Since students with ADHD have so much going on in their heads at any given moment, it’s essential that they build stronger connections to the material, so that it is easier to recall in the future.
Bring Creativity into the Class to ENGAGE!
Lastly, doodling brings creativity into the classroom.
According to Brain Balance Achievement Centers, “Students with ADHD can be creative and innovative. And while some children with ADHD may miss the details, they can be big picture thinkers who are imaginative in their approach to problems. The creative energy that comes with these students can be directed in a way that encourages academic success and fosters the imagination.”
Creativity utilizes different networks of your brain; there is a Math Giraffe post on Teaching Math with Creativity here, if you’d like to read more about the neuroscience.
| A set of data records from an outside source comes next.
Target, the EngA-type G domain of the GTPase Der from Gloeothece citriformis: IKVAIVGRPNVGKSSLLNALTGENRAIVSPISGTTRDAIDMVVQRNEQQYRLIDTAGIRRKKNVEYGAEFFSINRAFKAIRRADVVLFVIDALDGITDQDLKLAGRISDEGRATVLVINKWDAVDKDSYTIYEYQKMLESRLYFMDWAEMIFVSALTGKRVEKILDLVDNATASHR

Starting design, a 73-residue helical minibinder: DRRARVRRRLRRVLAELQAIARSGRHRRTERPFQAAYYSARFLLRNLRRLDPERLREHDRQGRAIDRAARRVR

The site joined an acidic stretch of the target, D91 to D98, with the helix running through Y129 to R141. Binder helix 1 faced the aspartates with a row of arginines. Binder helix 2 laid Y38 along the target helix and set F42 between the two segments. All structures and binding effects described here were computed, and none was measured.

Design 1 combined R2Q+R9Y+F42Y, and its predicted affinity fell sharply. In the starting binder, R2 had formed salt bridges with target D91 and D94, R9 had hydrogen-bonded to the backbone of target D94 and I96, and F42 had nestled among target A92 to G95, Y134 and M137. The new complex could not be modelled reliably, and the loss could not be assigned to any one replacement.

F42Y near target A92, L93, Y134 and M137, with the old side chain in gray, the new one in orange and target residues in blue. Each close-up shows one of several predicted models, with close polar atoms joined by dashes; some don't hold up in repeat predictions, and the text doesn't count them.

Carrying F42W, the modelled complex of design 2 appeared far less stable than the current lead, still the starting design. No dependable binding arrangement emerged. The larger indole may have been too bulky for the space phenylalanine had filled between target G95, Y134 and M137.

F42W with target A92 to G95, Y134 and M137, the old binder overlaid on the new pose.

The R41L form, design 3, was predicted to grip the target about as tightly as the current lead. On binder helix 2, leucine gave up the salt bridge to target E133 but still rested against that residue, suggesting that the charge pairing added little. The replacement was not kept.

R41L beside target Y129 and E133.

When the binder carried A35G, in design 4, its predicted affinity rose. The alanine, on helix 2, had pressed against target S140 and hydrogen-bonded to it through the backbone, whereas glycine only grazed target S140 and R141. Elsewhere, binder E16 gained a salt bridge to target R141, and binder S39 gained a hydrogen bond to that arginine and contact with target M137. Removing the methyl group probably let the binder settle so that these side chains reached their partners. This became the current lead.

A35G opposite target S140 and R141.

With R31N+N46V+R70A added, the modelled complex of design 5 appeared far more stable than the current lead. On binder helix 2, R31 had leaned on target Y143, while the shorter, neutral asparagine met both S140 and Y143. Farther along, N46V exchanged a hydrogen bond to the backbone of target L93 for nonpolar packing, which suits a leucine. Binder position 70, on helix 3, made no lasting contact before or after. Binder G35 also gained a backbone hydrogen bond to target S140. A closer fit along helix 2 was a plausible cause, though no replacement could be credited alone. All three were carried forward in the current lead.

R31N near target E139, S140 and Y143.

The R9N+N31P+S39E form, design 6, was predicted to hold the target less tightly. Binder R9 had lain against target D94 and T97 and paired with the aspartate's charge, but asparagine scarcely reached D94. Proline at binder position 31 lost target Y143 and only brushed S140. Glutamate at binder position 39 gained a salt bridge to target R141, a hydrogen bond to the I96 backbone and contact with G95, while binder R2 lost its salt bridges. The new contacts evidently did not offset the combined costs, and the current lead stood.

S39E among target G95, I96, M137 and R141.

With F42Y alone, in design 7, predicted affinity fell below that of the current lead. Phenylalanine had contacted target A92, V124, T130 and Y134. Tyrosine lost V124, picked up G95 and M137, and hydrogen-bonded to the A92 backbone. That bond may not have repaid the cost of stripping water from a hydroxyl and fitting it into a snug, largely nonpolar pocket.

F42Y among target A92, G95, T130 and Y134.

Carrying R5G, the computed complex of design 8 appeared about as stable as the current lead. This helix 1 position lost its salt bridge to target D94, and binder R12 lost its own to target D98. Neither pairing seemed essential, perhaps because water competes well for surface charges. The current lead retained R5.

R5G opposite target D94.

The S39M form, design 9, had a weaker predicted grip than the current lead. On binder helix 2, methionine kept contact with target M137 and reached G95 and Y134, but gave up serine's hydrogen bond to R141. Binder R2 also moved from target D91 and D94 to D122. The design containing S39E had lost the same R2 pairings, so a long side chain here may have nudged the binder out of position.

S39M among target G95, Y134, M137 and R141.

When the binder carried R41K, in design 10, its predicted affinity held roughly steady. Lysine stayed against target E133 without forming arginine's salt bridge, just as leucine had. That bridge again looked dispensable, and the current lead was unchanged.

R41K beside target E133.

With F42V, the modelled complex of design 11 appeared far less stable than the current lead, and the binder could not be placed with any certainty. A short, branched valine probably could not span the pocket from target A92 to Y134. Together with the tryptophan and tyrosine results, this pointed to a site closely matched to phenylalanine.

If you’re looking to bring creativity into the classroom, doodle notes are really a no-brainer!
Try Doodle Notes for Free
There are a few different options if you’re interested in trying out doodle notes, but don’t want to pay until you give it a try with your own class and their specific needs. Download this free “Engage Your Brain” Doodle Notes. This set teaches your students the powerful impact doodling has on their learning!
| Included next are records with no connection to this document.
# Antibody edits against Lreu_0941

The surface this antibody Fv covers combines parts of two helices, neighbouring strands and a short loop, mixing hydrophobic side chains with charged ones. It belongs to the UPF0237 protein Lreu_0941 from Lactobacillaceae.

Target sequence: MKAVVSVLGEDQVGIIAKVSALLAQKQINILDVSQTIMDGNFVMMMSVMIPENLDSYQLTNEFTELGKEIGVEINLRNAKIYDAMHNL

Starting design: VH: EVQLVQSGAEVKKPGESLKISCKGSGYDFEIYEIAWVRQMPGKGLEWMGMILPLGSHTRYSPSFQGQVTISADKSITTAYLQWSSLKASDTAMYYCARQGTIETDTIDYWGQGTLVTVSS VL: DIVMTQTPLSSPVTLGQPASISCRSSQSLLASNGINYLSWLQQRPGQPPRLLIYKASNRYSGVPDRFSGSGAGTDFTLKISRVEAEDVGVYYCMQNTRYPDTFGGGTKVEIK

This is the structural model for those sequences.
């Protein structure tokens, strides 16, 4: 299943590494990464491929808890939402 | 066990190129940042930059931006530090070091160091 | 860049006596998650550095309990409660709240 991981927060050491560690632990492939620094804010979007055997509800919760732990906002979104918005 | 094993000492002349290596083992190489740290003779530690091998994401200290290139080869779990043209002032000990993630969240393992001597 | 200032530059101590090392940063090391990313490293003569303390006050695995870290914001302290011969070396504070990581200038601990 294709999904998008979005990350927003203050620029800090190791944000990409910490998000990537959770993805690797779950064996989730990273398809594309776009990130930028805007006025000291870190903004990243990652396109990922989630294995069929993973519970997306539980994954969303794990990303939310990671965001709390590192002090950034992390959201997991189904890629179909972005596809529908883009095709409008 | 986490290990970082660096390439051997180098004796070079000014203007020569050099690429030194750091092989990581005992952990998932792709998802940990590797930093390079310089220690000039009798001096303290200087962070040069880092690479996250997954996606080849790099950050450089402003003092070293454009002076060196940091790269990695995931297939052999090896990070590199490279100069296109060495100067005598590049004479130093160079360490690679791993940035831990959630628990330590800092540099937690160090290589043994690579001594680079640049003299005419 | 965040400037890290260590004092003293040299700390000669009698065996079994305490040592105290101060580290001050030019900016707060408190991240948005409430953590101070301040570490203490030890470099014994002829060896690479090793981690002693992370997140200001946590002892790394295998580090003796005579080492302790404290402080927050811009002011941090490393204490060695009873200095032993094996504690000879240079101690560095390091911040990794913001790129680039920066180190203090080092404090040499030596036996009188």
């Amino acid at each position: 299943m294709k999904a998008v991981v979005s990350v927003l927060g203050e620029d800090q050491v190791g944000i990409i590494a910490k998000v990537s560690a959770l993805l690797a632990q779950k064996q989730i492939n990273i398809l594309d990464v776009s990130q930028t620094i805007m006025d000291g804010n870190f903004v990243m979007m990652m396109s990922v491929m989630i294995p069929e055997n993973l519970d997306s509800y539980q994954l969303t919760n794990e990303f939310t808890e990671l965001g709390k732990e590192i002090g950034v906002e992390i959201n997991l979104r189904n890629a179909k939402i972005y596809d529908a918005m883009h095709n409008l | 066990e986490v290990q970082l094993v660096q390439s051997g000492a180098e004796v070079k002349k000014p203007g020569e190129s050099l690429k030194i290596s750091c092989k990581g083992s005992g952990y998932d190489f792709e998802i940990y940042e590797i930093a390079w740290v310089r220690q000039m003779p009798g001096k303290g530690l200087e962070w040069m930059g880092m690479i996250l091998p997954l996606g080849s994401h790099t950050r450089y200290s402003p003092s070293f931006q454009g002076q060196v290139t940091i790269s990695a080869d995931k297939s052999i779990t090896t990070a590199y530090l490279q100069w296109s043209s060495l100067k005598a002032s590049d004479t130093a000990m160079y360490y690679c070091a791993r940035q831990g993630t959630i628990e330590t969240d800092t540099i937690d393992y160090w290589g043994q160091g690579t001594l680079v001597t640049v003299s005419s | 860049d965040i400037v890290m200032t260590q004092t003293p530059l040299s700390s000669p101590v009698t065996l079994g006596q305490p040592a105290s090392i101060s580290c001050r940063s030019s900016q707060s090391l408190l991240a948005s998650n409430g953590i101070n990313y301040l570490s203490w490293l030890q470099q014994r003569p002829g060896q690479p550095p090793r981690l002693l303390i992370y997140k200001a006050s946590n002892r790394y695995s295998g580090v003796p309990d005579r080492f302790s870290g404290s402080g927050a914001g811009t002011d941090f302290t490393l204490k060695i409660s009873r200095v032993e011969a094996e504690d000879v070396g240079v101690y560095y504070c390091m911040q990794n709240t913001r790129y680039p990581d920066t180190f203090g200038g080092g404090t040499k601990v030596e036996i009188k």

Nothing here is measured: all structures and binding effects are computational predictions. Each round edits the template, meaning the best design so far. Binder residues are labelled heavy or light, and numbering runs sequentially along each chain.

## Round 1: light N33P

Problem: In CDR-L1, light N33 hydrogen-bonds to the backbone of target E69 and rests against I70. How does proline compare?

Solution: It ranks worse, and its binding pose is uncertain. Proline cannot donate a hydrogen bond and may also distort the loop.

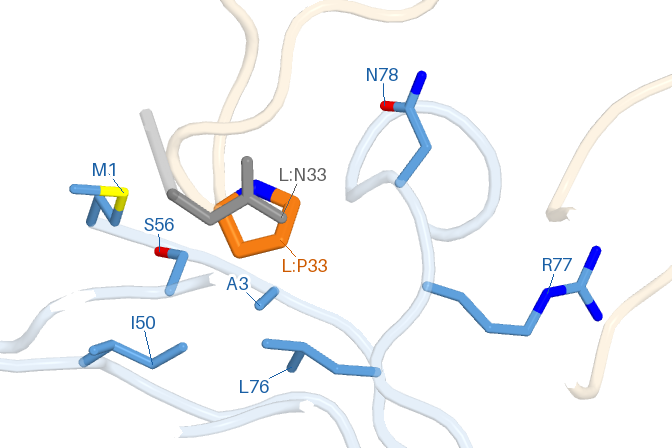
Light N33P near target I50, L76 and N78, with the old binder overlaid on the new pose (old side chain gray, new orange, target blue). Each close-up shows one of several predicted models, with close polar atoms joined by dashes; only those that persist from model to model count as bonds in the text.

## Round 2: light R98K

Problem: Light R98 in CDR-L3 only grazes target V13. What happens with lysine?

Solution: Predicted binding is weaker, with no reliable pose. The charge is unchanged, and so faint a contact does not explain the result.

It’s a perfect way to introduce your class to a new strategy and show them how their brain works! They can learn a little about the way the brain reacts when you integrate the left and the right hemispheres.
They discover the benefits of this and give concrete examples of activities they do daily that are associated with each hemisphere. Then, they can practice combining these to cross the corpus callosum and activate their brain for learning!
Later, they'll notice that extra focus and increased retention kicking in once they try it!
Additional free materials for getting started are available at doodlenotes.org
Whether you choose to implement multiple research-based strategies, or simply implement doodle notes to cover all your bases, it’s important to be patient. ADHD can be a challenge and frustration (for all involved) in your classroom.
What strategies have you found helpful in teaching your students with ADHD?
If Doodle Notes have had a positive effect on your student(s) with ADHD, tell us about it in a comment below! We would love to hear additional thoughts from teachers using these to help students with a variety of different needs. Some have been noticing the difference already:
"Perfect for students with Dyslexia, ADHD, or other learning disabilities.“
“My students loved this! The coloring helped relax the students while they took notes.”
“MY special education students love these. Color coding and decorating the notes gives them more time to interact with the notes without just reading them 10 times or extracting information. This makes it much more interesting for them, and my spatially-inclined students LOVE the chance to draw and doodle.”